The key difference between cyclobutane and cyclopropane is that cyclobutane is a cyclic structure having four carbon atoms in a ring structure whereas cyclopropane is a cyclic structure having three carbon atoms in a ring structure.
Cyclobutane and cyclopropane are two organic compounds having ring structures with carbon atoms arranged in a cycle. The difference between cyclobutane and cyclopropane depends on the number of carbon atoms in the ring.
CONTENTS
1. Overview and Key Difference
2. What is Cyclobutane
3. What is Cyclopropane
4. Side by Side Comparison – Cyclobutane vs Cyclopropane in Tabular Form
5. Summary
What is Cyclobutane?
Cyclobutane is an organic cyclic compound which has the chemical formula (CH2)4. It exists as a colourless gas, which is commercially available as a liquefied gas. The molar mass of this compound is 56 g/mol. The melting point of this compound is −91 °C while the boiling point 12.5 °C. When considering the bond angles of this compound, there is a significant strain between the carbon atoms. Due to this ring strain, the cyclobutane structure has lower bond energy compared to its linear structure or unstrained structure. However, the cyclobutane molecule is unstable at temperatures above 500 °C.
There are four carbon atoms in this cyclic structure; usually, these four carbon atoms do not form a coplanar structure. It exists as a folded, “puckered” conformation. In this conformation, some eclipsed interactions are reduced. There are many different ways of preparing cyclobutene, but the earliest and the most efficient method is hydrogenation of cyclobutene in the presence of nickel as the catalyst.
What is Cyclopropane?
Cyclopropane is an organic cyclic compound which has the chemical formula (CH2)3. It contains three carbon atoms linked to each other, forming a ring structure, and each carbon atoms in this ring bear two hydrogen atoms. The molecular symmetry of this molecule can be defined as D3h symmetry. Furthermore, there is a high ring strain due to the small ring structure.
Cyclopropane occurs as a colourless gas which has a sweet odour. The molar mass of this compound is 42 g/mol. The melting point of this compound is −128 °C while the boiling point is −33 °C. Moreover, cyclopropane can act as an anaesthetic when inhaled.
Apart from the ring strain, which arises due to the reduced bond angles, there is also torsional strain because of the eclipsed conformation. Therefore, the chemical bonds in this structure are comparatively weaker than the corresponding alkane. The earliest method of production of cyclopropane was from Wurtz coupling.

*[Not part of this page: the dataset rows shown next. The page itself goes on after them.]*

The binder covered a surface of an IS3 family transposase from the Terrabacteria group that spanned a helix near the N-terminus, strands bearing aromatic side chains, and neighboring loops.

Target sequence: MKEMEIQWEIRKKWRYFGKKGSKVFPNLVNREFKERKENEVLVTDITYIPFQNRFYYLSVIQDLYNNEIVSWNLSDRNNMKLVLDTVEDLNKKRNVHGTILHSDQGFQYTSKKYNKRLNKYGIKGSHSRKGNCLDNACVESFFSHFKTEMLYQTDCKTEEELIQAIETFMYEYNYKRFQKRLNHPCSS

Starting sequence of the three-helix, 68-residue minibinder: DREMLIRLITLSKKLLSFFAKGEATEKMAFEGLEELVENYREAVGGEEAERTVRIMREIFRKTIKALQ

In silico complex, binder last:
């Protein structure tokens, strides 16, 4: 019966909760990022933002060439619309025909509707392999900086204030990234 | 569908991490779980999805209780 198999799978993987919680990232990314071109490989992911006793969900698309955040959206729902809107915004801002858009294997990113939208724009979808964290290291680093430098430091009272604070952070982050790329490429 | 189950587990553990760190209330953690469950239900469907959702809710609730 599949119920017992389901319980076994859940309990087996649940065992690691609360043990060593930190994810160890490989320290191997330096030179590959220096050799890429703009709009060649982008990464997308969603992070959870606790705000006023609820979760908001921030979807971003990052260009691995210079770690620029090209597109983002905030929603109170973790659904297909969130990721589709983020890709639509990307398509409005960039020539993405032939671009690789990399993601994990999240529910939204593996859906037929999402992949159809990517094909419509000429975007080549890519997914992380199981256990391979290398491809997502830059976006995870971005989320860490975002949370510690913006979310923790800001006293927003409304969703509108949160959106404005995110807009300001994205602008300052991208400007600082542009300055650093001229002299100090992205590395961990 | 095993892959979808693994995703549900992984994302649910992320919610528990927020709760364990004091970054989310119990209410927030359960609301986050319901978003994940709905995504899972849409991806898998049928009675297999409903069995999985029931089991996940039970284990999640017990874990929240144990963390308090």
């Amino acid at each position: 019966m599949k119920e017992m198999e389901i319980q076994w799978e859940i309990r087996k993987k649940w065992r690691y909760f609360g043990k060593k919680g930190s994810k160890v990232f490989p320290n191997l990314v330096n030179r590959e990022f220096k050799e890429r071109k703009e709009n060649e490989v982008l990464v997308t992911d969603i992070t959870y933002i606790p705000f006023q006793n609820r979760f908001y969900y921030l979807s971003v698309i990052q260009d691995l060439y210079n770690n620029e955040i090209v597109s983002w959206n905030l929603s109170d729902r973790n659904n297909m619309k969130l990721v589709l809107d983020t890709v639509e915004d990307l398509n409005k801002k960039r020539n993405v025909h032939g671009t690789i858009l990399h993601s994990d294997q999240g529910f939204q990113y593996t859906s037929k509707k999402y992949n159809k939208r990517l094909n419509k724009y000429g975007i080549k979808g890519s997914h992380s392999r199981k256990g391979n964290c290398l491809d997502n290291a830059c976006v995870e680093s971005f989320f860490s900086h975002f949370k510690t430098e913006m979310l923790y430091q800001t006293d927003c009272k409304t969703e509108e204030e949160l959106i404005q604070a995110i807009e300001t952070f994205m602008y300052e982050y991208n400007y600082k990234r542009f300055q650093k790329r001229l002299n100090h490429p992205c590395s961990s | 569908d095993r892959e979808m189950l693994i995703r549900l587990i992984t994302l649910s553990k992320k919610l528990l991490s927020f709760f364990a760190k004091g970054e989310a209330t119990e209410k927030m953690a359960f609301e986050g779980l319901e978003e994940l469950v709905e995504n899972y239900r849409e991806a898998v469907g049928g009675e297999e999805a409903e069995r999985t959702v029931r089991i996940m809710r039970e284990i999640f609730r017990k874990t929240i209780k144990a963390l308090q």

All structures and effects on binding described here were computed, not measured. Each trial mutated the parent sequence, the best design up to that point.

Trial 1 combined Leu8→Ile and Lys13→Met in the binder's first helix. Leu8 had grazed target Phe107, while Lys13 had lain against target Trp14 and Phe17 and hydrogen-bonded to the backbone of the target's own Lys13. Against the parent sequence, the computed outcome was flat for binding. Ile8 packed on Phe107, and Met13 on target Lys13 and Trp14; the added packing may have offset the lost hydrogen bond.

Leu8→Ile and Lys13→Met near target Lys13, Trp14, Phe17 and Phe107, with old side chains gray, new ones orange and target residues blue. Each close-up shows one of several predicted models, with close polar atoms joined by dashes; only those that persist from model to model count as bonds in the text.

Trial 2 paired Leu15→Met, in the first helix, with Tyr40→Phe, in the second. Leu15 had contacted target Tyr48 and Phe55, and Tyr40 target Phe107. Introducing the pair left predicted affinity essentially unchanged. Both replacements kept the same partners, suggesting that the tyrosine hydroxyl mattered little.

What is the Difference Between Cyclobutane and Cyclopropane?
Cyclobutane and cyclopropane are organic compounds which have carbon atoms arranged in a cycle. The key difference between cyclobutane and cyclopropane is that cyclobutane is a cyclic structure having four carbon atoms in a ring structure whereas cyclopropane is a cyclic structure having three carbon atoms in a ring structure.
Moreover, both these structures show ring strain due to the reduced bond angles, but the ring strain in cyclopropane is much higher than that of cyclobutane due to the lower bond angle. Besides, there is a torsional strain in cyclopropane due to the eclipsed conformation of the hydrogen atoms. So, this is another difference between cyclobutane and cyclopropane. When considering the preparation method, the earliest and the most efficient method of the production of cyclobutane is hydrogenation of cyclobutene in the presence of nickel as the catalyst, while the earliest method of production of cyclopropane was from Wurtz coupling.
Below infographic shows more comparisons on the difference between cyclobutane and cyclopropane.
Summary – Cyclobutane vs Cyclopropane
Cyclobutane and cyclopropane are organic compounds having ring structures with carbon atoms arranged in a cycle. The key difference between cyclobutane and cyclopropane is that cyclobutane is a cyclic structure having four carbon atoms in a ring structure whereas cyclopropane is a cyclic structure having three carbon atoms in a ring structure.